▶ **TASK INSTRUCTIONS**: Set down every record below exactly as it stands, leaving out the pictures.

▶ **DATA FOR ANALYSIS**:
********************

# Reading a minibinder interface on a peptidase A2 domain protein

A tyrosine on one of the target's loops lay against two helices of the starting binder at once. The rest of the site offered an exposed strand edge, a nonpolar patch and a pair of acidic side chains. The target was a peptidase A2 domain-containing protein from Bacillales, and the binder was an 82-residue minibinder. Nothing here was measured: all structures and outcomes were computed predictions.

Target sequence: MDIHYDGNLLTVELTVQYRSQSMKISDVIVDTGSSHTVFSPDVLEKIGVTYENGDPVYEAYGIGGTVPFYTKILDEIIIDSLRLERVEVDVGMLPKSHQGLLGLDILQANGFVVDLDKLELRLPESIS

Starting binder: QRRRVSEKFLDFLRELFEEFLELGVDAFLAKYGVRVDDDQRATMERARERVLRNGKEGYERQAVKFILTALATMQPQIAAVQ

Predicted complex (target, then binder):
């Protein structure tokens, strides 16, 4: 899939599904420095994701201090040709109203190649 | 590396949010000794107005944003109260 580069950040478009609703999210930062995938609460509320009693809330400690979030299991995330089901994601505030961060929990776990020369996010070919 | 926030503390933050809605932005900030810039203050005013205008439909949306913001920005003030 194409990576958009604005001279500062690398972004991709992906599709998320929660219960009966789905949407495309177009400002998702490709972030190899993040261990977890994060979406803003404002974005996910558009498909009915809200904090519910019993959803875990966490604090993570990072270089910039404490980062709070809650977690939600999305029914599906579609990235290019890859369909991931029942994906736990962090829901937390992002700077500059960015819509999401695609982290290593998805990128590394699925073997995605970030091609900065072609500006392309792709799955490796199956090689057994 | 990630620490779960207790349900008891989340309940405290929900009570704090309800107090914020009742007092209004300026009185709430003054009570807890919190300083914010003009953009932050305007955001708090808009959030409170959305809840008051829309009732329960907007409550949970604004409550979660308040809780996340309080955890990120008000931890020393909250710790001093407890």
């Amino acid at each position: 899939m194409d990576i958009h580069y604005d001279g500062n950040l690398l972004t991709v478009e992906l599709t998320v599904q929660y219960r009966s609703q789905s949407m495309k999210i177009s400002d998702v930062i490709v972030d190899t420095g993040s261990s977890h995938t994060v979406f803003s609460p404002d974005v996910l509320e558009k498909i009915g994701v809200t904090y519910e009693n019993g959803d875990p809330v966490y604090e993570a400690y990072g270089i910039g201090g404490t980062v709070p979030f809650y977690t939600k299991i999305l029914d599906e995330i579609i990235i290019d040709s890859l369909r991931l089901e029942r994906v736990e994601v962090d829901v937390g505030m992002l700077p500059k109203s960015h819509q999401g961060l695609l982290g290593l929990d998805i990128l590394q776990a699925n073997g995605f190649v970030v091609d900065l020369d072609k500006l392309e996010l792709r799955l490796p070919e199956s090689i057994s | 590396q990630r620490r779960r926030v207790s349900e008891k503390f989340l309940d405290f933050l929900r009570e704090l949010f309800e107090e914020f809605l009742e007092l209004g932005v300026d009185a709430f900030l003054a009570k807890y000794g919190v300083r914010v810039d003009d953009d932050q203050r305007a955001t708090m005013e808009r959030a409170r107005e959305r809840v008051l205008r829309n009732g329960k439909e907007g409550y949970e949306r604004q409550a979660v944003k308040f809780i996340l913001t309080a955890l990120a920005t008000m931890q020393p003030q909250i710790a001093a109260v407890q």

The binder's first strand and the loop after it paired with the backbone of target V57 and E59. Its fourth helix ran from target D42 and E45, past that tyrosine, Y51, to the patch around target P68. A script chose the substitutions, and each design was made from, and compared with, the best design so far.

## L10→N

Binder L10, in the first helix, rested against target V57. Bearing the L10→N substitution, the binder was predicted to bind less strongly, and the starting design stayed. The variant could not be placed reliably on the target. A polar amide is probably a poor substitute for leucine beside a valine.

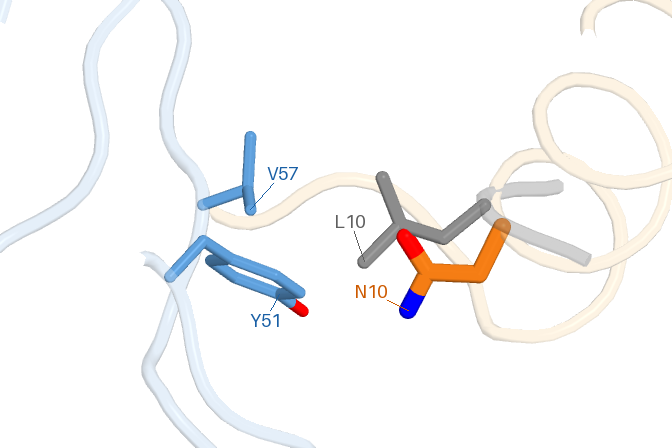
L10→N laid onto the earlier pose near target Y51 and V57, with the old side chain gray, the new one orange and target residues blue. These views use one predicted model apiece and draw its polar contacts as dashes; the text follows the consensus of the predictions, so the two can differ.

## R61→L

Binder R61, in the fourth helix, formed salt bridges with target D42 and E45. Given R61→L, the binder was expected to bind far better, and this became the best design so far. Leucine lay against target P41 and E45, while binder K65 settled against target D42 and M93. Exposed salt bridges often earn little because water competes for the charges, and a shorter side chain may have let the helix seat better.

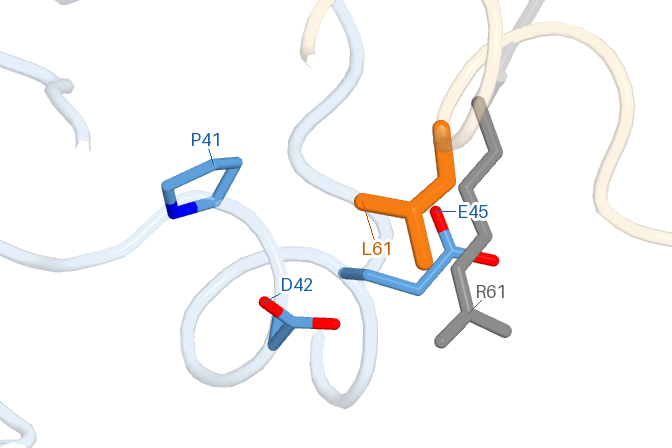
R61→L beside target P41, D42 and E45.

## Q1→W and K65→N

********************

▶ **WRITTEN RESPONSE**:
# Reading a minibinder interface on a peptidase A2 domain protein

A tyrosine on one of the target's loops lay against two helices of the starting binder at once. The rest of the site offered an exposed strand edge, a nonpolar patch and a pair of acidic side chains. The target was a peptidase A2 domain-containing protein from Bacillales, and the binder was an 82-residue minibinder. Nothing here was measured: all structures and outcomes were computed predictions.

Target sequence: MDIHYDGNLLTVELTVQYRSQSMKISDVIVDTGSSHTVFSPDVLEKIGVTYENGDPVYEAYGIGGTVPFYTKILDEIIIDSLRLERVEVDVGMLPKSHQGLLGLDILQANGFVVDLDKLELRLPESIS

Starting binder: QRRRVSEKFLDFLRELFEEFLELGVDAFLAKYGVRVDDDQRATMERARERVLRNGKEGYERQAVKFILTALATMQPQIAAVQ

Predicted complex (target, then binder):
């Protein structure tokens, strides 16, 4: 899939599904420095994701201090040709109203190649 | 590396949010000794107005944003109260 580069950040478009609703999210930062995938609460509320009693809330400690979030299991995330089901994601505030961060929990776990020369996010070919 | 926030503390933050809605932005900030810039203050005013205008439909949306913001920005003030 194409990576958009604005001279500062690398972004991709992906599709998320929660219960009966789905949407495309177009400002998702490709972030190899993040261990977890994060979406803003404002974005996910558009498909009915809200904090519910019993959803875990966490604090993570990072270089910039404490980062709070809650977690939600999305029914599906579609990235290019890859369909991931029942994906736990962090829901937390992002700077500059960015819509999401695609982290290593998805990128590394699925073997995605970030091609900065072609500006392309792709799955490796199956090689057994 | 990630620490779960207790349900008891989340309940405290929900009570704090309800107090914020009742007092209004300026009185709430003054009570807890919190300083914010003009953009932050305007955001708090808009959030409170959305809840008051829309009732329960907007409550949970604004409550979660308040809780996340309080955890990120008000931890020393909250710790001093407890």
């Amino acid at each position: 899939m194409d990576i958009h580069y604005d001279g500062n950040l690398l972004t991709v478009e992906l599709t998320v599904q929660y219960r009966s609703q789905s949407m495309k999210i177009s400002d998702v930062i490709v972030d190899t420095g993040s261990s977890h995938t994060v979406f803003s609460p404002d974005v996910l509320e558009k498909i009915g994701v809200t904090y519910e009693n019993g959803d875990p809330v966490y604090e993570a400690y990072g270089i910039g201090g404490t980062v709070p979030f809650y977690t939600k299991i999305l029914d599906e995330i579609i990235i290019d040709s890859l369909r991931l089901e029942r994906v736990e994601v962090d829901v937390g505030m992002l700077p500059k109203s960015h819509q999401g961060l695609l982290g290593l929990d998805i990128l590394q776990a699925n073997g995605f190649v970030v091609d900065l020369d072609k500006l392309e996010l792709r799955l490796p070919e199956s090689i057994s | 590396q990630r620490r779960r926030v207790s349900e008891k503390f989340l309940d405290f933050l929900r009570e704090l949010f309800e107090e914020f809605l009742e007092l209004g932005v300026d009185a709430f900030l003054a009570k807890y000794g919190v300083r914010v810039d003009d953009d932050q203050r305007a955001t708090m005013e808009r959030a409170r107005e959305r809840v008051l205008r829309n009732g329960k439909e907007g409550y949970e949306r604004q409550a979660v944003k308040f809780i996340l913001t309080a955890l990120a920005t008000m931890q020393p003030q909250i710790a001093a109260v407890q």

The binder's first strand and the loop after it paired with the backbone of target V57 and E59. Its fourth helix ran from target D42 and E45, past that tyrosine, Y51, to the patch around target P68. A script chose the substitutions, and each design was made from, and compared with, the best design so far.

## L10→N

Binder L10, in the first helix, rested against target V57. Bearing the L10→N substitution, the binder was predicted to bind less strongly, and the starting design stayed. The variant could not be placed reliably on the target. A polar amide is probably a poor substitute for leucine beside a valine.

L10→N laid onto the earlier pose near target Y51 and V57, with the old side chain gray, the new one orange and target residues blue. These views use one predicted model apiece and draw its polar contacts as dashes; the text follows the consensus of the predictions, so the two can differ.

## R61→L

Binder R61, in the fourth helix, formed salt bridges with target D42 and E45. Given R61→L, the binder was expected to bind far better, and this became the best design so far. Leucine lay against target P41 and E45, while binder K65 settled against target D42 and M93. Exposed salt bridges often earn little because water competes for the charges, and a shorter side chain may have let the helix seat better.

R61→L beside target P41, D42 and E45.

## Q1→W and K65→N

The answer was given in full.